И когда Ольга отвечала на его слова соболезнованиями — ничего другого и в запасе у нее не было, — то он, поощренный ее вниманием, продолжал:
— Вообще мы, люди добрых намерений, должны держать себя осторожно, чтобы не погубить дела преуспеяния и свободы. Мы обязаны помнить, что каждый переполох прежде всего и больше всего отражается на нас. Поэтому самое лучшее — не дразнить и стараться показывать, что наши мысли совпадают с мыслями влиятельных лиц. * Разумеется, не затем, чтобы подчиняться этим лицам, а, напротив, чтобы они, незаметно для самих себя, подчинились нашим воззрениям. Влиятельное лицо всегда не прочь полиберальничать, — к счастию, это вошло уже в привычку, — лишь бы либеральная мысль являлась не в чересчур резкой форме и смягчалась внешними признаками уступок и соглашений. Ежели этот маневр удастся, то дело преуспеяния спасено. И что всего важнее: влиятельное лицо будет убеждено, что инициатива этого спасения идет всецело от него. А при таком убеждении и будущее его содействие может считаться обеспеченным.

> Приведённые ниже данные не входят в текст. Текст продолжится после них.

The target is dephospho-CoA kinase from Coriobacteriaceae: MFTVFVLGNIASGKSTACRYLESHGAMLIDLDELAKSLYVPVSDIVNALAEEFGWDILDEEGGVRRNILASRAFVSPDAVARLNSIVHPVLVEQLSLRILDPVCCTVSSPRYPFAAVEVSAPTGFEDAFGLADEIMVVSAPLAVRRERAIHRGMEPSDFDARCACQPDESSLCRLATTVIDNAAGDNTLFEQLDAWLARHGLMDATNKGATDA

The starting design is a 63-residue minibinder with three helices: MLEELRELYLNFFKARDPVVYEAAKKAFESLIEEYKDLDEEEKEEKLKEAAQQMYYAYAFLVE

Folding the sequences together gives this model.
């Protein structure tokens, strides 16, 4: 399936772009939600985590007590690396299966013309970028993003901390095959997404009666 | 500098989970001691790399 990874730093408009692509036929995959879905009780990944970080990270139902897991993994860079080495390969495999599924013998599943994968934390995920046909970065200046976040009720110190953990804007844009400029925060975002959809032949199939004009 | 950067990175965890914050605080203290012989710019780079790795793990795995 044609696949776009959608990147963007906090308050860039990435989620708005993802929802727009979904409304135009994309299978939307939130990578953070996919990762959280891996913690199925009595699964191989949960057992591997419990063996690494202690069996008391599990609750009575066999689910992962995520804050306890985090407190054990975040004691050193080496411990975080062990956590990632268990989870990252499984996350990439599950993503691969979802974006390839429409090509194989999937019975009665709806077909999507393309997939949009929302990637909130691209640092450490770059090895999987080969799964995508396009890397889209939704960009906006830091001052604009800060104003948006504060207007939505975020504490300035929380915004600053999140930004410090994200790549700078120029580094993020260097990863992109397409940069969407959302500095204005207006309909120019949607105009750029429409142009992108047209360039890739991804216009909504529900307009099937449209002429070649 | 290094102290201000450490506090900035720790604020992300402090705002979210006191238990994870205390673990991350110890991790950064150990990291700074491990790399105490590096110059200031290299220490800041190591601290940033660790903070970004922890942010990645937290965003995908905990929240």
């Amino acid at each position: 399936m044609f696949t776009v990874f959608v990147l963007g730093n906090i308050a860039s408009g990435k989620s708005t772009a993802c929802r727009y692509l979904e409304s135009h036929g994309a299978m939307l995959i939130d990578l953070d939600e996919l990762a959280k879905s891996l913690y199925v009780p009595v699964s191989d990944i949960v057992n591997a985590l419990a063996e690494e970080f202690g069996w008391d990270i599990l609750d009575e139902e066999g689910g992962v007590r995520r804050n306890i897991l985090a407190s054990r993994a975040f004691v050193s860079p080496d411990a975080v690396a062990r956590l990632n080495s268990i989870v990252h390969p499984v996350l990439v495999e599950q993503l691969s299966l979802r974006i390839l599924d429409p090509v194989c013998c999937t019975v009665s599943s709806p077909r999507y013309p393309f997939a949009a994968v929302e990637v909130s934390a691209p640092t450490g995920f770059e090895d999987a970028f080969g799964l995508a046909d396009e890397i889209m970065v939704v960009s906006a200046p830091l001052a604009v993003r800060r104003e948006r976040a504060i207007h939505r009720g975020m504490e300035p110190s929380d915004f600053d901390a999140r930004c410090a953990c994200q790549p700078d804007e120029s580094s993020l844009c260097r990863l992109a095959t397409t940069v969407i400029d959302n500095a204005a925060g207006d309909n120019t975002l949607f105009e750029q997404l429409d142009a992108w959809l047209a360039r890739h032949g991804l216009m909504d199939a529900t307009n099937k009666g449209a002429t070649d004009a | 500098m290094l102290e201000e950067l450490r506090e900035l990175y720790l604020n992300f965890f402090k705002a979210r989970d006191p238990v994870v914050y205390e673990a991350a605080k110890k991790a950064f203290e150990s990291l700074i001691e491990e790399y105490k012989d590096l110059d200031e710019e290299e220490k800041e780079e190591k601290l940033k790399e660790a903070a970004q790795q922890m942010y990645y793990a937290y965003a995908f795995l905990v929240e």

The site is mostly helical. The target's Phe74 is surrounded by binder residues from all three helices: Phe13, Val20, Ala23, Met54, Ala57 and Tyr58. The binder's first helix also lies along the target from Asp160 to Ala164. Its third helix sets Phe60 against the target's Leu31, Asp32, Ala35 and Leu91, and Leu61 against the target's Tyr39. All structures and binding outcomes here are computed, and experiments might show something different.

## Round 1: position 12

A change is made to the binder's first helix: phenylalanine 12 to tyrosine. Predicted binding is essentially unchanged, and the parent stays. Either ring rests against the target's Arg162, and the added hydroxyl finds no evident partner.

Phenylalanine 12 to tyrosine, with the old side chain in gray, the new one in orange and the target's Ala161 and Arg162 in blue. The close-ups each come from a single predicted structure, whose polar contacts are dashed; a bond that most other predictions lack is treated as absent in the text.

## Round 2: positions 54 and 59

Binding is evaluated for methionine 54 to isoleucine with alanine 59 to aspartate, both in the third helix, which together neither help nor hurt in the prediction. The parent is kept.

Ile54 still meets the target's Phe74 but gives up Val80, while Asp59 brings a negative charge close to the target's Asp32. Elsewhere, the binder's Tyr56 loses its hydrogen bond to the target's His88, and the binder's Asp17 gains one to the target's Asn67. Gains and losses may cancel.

— Да, но ведь это игра опасная, — заметила Ольга.
— Коли хотите, она не столько опасна, сколько не вполне нравственна и в высшей мере надоедлива. Совестно лукавить и невыносимо скучно выслушивать пустяки, серьезно изрекаемые в качестве истин. Требователен нынешний влиятельный человек и даже назойлив. Ни одной уступки вы от него не дождетесь иначе, как ценою целого потока пустопорожних речей. Но что же делать?
— Мне кажется, я бы побоялась. Ведь, слушая постоянно одни и те же, как вы их называете, пустопорожние речи, можно и самому незаметно подчиниться им. Вот я, например, приезжая сюда, тоже мечтала о какой-то деятельности, чем-то вроде светлого луча себя представляла, а в конце концов подчинилась-таки. Я скажу одно слово, а мне — двадцать в ответ. Слова не особенно резонные, но их много, и притом они часто повторяются, все одни и те же. Ну, и подчинилась, или, говоря другими словами, махнула рукой и живу сама по себе.

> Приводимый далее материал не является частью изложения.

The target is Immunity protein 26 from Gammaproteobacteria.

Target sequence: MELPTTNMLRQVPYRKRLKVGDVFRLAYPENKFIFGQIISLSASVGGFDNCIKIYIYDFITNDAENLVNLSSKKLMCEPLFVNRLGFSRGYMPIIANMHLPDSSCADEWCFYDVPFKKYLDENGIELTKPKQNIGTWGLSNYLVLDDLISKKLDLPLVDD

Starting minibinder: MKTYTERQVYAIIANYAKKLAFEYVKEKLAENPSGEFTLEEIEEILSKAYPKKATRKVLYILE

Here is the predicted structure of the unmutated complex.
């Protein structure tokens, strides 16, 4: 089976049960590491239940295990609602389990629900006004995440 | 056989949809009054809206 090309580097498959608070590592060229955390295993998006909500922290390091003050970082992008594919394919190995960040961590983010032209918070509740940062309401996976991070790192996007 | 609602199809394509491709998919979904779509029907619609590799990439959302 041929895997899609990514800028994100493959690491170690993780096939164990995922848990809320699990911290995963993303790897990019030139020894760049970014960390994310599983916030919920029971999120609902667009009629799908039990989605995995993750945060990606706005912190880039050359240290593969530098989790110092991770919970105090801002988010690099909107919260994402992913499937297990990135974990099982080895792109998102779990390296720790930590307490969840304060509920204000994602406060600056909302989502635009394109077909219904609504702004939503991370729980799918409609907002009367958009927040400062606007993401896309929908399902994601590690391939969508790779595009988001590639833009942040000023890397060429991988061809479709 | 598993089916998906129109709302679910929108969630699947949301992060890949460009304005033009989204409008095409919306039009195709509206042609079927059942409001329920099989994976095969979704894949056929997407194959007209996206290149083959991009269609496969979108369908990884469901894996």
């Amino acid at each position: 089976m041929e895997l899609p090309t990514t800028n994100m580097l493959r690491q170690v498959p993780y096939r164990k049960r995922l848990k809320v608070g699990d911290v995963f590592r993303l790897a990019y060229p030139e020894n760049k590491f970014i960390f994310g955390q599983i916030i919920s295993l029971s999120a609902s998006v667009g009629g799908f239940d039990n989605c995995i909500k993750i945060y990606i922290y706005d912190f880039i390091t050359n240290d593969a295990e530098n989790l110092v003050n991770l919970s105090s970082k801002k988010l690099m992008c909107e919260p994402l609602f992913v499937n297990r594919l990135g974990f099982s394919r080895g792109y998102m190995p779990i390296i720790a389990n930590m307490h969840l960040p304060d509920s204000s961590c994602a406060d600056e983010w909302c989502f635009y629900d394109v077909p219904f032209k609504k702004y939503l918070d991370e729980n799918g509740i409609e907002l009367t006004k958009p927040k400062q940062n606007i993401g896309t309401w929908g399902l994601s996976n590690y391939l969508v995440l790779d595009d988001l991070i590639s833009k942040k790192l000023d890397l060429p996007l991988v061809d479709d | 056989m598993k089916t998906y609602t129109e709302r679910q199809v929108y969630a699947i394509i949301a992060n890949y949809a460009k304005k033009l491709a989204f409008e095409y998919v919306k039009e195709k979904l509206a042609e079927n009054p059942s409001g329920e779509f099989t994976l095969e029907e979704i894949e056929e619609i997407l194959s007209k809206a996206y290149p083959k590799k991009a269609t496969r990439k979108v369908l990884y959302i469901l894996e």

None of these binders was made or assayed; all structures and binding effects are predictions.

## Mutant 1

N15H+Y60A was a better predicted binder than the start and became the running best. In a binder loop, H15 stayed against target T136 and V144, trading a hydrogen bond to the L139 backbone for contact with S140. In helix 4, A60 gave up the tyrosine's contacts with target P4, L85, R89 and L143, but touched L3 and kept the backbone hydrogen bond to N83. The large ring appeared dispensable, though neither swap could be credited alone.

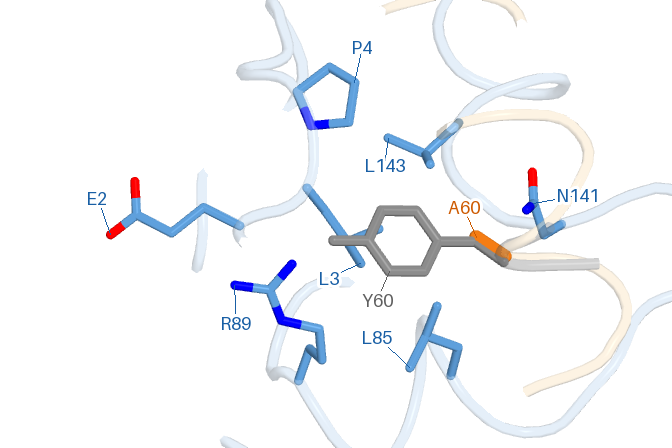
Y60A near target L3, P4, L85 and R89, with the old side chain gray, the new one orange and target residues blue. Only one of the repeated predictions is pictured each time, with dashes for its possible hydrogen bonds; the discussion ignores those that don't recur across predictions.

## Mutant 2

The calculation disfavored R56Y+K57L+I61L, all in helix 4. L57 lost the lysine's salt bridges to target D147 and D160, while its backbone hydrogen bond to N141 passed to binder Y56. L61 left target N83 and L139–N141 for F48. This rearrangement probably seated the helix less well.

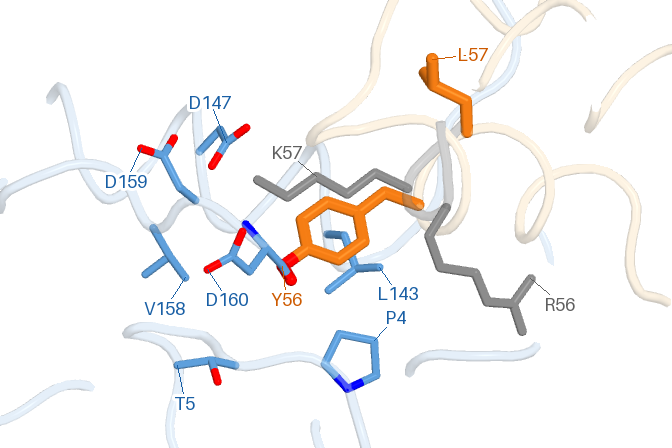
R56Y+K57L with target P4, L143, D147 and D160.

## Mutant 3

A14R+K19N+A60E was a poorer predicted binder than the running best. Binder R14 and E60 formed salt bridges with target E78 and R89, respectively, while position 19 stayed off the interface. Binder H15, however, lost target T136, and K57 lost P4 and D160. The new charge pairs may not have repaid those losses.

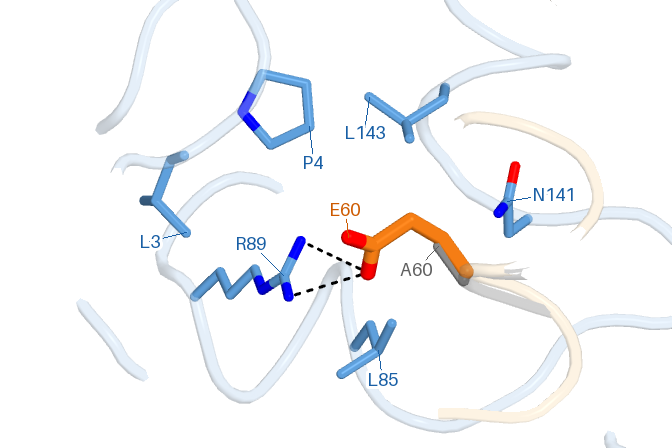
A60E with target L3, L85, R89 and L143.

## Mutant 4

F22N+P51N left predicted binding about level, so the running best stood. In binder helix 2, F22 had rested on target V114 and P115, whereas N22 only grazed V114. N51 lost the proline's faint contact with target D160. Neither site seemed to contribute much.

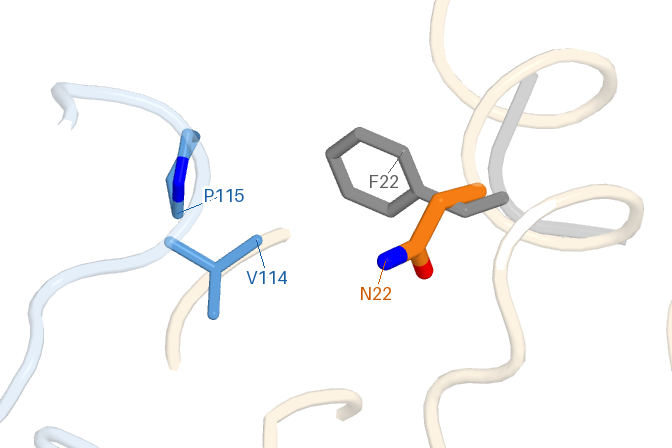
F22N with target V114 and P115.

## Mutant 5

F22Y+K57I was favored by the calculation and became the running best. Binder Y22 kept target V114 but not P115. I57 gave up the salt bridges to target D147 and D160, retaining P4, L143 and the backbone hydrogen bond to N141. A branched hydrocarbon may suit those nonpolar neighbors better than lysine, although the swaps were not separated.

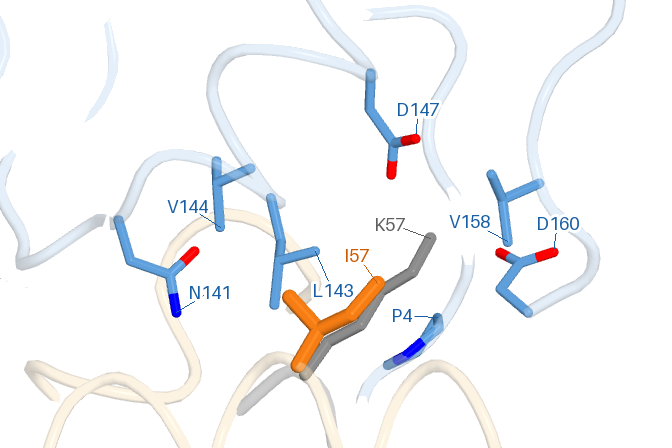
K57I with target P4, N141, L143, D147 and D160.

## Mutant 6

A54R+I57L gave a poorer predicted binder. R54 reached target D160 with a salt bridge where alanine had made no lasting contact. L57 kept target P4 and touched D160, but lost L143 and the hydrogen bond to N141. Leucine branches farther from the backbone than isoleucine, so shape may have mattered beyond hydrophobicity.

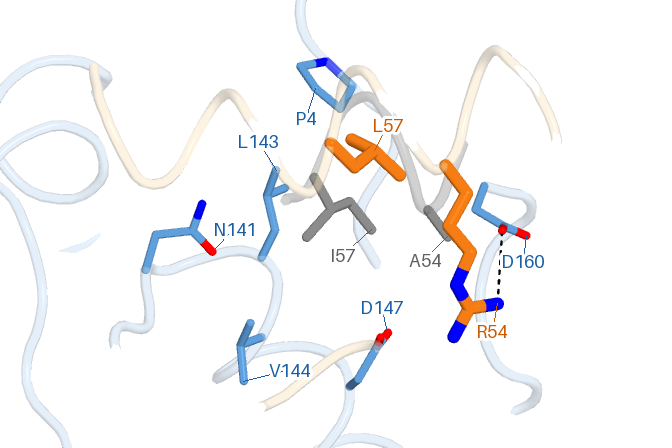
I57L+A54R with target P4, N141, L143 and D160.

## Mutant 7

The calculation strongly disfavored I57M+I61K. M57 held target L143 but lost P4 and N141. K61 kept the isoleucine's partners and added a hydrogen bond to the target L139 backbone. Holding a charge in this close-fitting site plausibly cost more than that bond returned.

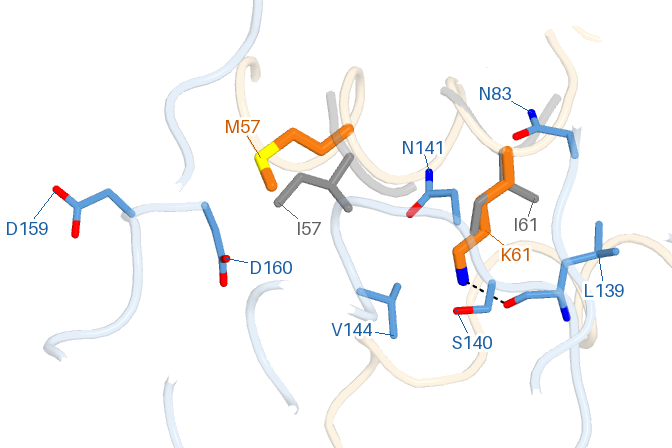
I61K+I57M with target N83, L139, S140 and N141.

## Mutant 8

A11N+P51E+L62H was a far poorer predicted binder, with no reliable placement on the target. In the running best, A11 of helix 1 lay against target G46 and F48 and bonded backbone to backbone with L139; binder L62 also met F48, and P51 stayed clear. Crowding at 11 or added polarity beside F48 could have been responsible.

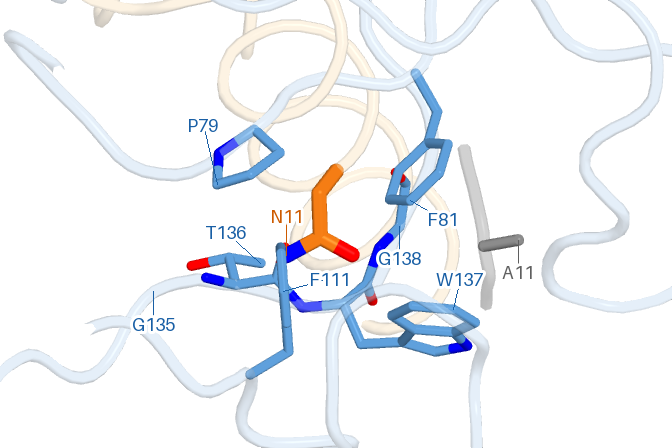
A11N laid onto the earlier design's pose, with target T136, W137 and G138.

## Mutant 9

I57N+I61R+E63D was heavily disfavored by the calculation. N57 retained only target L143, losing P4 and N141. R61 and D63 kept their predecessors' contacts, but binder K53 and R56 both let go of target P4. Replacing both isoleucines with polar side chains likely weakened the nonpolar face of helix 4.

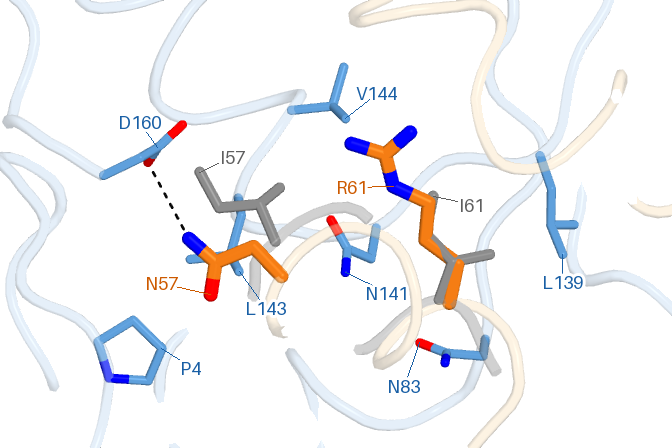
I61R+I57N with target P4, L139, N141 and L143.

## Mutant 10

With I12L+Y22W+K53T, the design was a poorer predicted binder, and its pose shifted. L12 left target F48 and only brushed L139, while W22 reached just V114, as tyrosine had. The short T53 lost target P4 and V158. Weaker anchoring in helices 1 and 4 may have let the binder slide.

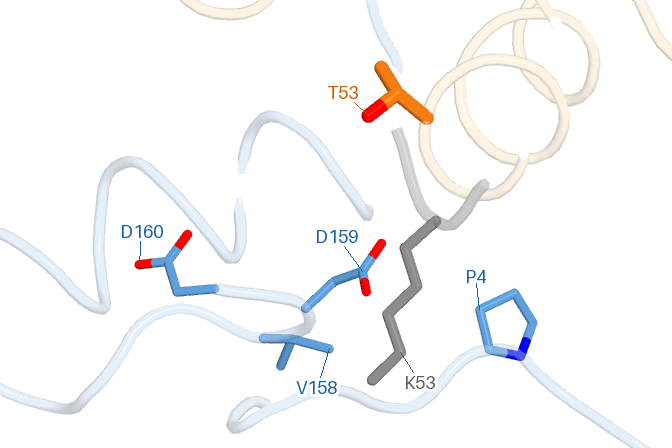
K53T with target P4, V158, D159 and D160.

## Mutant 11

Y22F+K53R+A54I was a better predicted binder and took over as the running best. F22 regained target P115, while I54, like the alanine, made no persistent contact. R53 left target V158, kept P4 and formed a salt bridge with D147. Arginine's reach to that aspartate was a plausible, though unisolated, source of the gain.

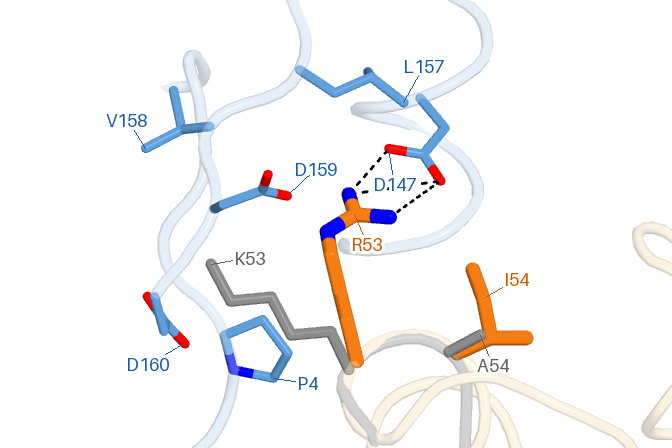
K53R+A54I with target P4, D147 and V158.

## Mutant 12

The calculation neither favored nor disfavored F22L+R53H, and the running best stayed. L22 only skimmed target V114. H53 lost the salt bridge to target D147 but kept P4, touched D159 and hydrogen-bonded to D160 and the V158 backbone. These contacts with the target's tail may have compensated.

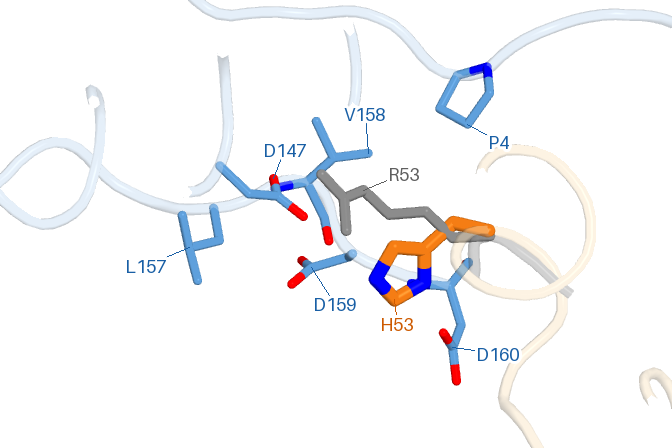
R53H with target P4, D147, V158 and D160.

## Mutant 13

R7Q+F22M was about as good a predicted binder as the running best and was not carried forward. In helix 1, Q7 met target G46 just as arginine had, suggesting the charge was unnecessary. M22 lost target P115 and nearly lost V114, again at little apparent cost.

— И дурно сделали. Вам и подчиняться не нужно, а следует только приказать.
— Да, прикажите! как вы прикажете, когда вам говорят: «теперь недосужно», или: «вот ужо, как уберемся!» и в заключение: «ах, я и забыла!»? Ведь и «недосужно», и «ужо», и «забыла» — все это в порядке вещей, все возможно.
— Пожалуй, что и так. В нашем деле, конечно, есть своего рода опасности, но нельзя же не рисковать. Если из десяти опасностей преодолеть половину, — а на это все-таки можно рассчитывать, — то и тут уж есть выигрыш.